Writing in the Daily Telegraph, Mr Hancock, who was Health Secretary for three years, warned ministers against delaying compulsory vaccinations for the sector into the new year.

He said: ‘Having looked at all the evidence, I am now convinced we must require vaccination for everyone who works not just in social care but the NHS — and get it in place as fast as possible… So as we prepare to a face a difficult winter, let’s use all the tools we have to save lives. 

‘Imagine the cancer patient, already battling another deadly disease, being cared for by a nurse. Who can put their hand on their heart and say they’d be happy to tell that patient their nurse could have the vaccine, but has chosen against all scientific and clinical advice to ignore it.’ Mr Hancock said doctors and nurses had a ‘moral duty’ to get the Covid vaccine to protect their patients.

‘The incident that you refer to — I think Amanda has corrected this. I think she was misunderstood in terms of the timings that she was talking about. 

‘But of course this is such an important issue. We all need to be careful with what we say and the numbers we use and as I say that includes me.’ 

Ms Pritchard’s original claim was picked up and circulated by a number of mainstream, left-leaning news outlets including Sky News and The i. 
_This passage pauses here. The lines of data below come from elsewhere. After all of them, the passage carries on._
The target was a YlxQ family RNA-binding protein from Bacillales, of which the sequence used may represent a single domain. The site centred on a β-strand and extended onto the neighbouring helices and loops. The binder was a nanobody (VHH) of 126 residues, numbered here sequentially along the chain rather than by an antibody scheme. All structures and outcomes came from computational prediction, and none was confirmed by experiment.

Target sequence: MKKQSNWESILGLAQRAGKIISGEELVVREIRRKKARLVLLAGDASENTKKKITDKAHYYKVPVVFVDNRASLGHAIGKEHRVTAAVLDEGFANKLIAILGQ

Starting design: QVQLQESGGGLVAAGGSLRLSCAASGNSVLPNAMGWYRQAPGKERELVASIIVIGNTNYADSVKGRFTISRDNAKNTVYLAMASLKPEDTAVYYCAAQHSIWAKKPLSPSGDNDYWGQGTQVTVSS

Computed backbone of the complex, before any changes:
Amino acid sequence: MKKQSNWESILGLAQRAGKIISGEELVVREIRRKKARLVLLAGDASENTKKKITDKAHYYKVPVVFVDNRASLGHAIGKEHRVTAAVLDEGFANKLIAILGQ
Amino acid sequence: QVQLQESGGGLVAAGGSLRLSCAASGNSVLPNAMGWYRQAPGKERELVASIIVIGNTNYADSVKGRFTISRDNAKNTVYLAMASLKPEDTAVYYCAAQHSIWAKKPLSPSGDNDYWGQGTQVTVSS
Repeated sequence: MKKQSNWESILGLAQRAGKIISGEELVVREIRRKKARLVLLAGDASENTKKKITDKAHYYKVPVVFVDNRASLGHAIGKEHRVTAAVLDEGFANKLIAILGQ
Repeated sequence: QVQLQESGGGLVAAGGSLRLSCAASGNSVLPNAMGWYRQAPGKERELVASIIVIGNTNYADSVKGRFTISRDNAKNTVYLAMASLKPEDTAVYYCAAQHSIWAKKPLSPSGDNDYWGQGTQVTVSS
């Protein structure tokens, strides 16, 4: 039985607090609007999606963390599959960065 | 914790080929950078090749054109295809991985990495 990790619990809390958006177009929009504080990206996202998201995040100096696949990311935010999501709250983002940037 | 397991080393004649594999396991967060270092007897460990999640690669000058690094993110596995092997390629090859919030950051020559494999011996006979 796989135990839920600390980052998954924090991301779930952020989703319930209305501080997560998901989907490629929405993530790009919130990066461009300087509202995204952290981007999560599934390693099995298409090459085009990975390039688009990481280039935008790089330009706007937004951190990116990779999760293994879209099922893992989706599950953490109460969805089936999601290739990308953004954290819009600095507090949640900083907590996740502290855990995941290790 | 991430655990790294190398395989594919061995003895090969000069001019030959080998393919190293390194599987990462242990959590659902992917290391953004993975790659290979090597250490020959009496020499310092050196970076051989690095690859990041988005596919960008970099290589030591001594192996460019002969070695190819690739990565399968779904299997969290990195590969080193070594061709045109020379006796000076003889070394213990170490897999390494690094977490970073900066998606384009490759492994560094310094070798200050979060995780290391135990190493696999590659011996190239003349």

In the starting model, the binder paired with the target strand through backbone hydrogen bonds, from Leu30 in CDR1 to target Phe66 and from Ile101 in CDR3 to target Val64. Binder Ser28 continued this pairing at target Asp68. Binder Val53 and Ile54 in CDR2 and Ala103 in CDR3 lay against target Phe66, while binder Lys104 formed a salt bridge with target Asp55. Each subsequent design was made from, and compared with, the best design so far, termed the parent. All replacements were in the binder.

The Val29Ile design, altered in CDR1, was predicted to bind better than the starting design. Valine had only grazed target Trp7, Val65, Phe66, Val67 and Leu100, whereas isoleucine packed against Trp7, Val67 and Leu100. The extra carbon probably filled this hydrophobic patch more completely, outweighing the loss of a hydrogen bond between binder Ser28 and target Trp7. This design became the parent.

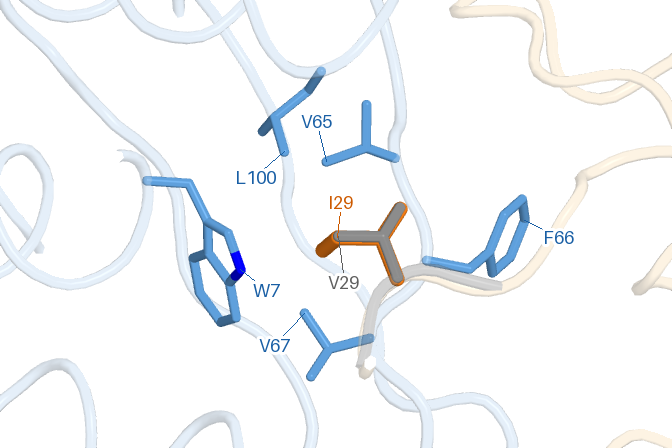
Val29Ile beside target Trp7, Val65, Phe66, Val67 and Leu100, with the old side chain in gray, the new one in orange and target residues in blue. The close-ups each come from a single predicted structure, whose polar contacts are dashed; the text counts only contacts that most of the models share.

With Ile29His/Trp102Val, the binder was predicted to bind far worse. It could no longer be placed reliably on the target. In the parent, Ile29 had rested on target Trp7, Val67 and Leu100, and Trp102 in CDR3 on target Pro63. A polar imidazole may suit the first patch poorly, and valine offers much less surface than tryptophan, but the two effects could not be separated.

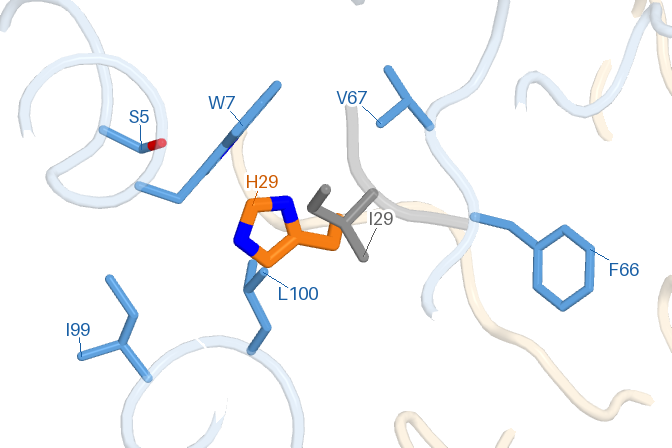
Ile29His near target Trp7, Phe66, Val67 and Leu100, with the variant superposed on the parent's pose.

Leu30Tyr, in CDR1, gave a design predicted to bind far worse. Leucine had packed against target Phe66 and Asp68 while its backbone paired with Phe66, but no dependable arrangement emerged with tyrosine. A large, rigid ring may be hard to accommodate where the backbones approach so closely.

She made the comments as she urged people to come forward for their booster vaccines and warned the health service was under ‘very real pressure’.   

Professor Francois Balloux, director of the University College London Genetics Institute, described Ms Pritchard’s claim as ‘nonsense’ and criticised news organisations for not challenging it.  

Other researchers warned that the NHS chief executive had ‘abused’ the figures while political commentators said it was either the result of ‘incompetence or mendacity’. 

Speaking to Sky News about the current NHS pressure, Ms Pritchard said: ‘We have had 14 times the number of people in hospital with Covid than we saw this time last year.

‘We also had a record number of A&E attendance and a record number of 999 calls. As we look into winter, I think we’re very clear this is going to be a difficult winter.

‘And the things we encourage people to do is anything they can do to protect themselves, so that’s the Covid vaccine, it’s the flu vaccination in particular.’

NHS England claimed that the figures quoted by Ms Pritchard were in reference to a wider set of data that reflected pressures in August, and weren’t meant to reflect the current situation.

But the Government’s own Covid dashboard is based on hospital data provided by NHS England and goes up to November 5, slightly behind real time due to a recording lag. 

Christopher Snowdon, from the rightwing think-tank the Institute of Economic Affairs, said in a blog post: ‘The idea that NHS England does not have access to figures that are updated every day on the dashboard is preposterous.’

Assessing the true pressure of Covid on the NHS has been made difficult because medics argue that other pandemic factors — like social distancing and isolation rules — have a knock-on effect on their ability to treat non-Covid patients.

They are also under additional pressures due to the huge backlog that has amassed during the pandemic.  

Neither the Government nor health chiefs have put a threshold on the number of admissions or inpatients that the NHS could handle this winter.

But Ms Pritchard herself admitted last month to MPs that the health service has never been overwhelmed during the pandemic, even in the depths of winter last year at the peak of the second wave.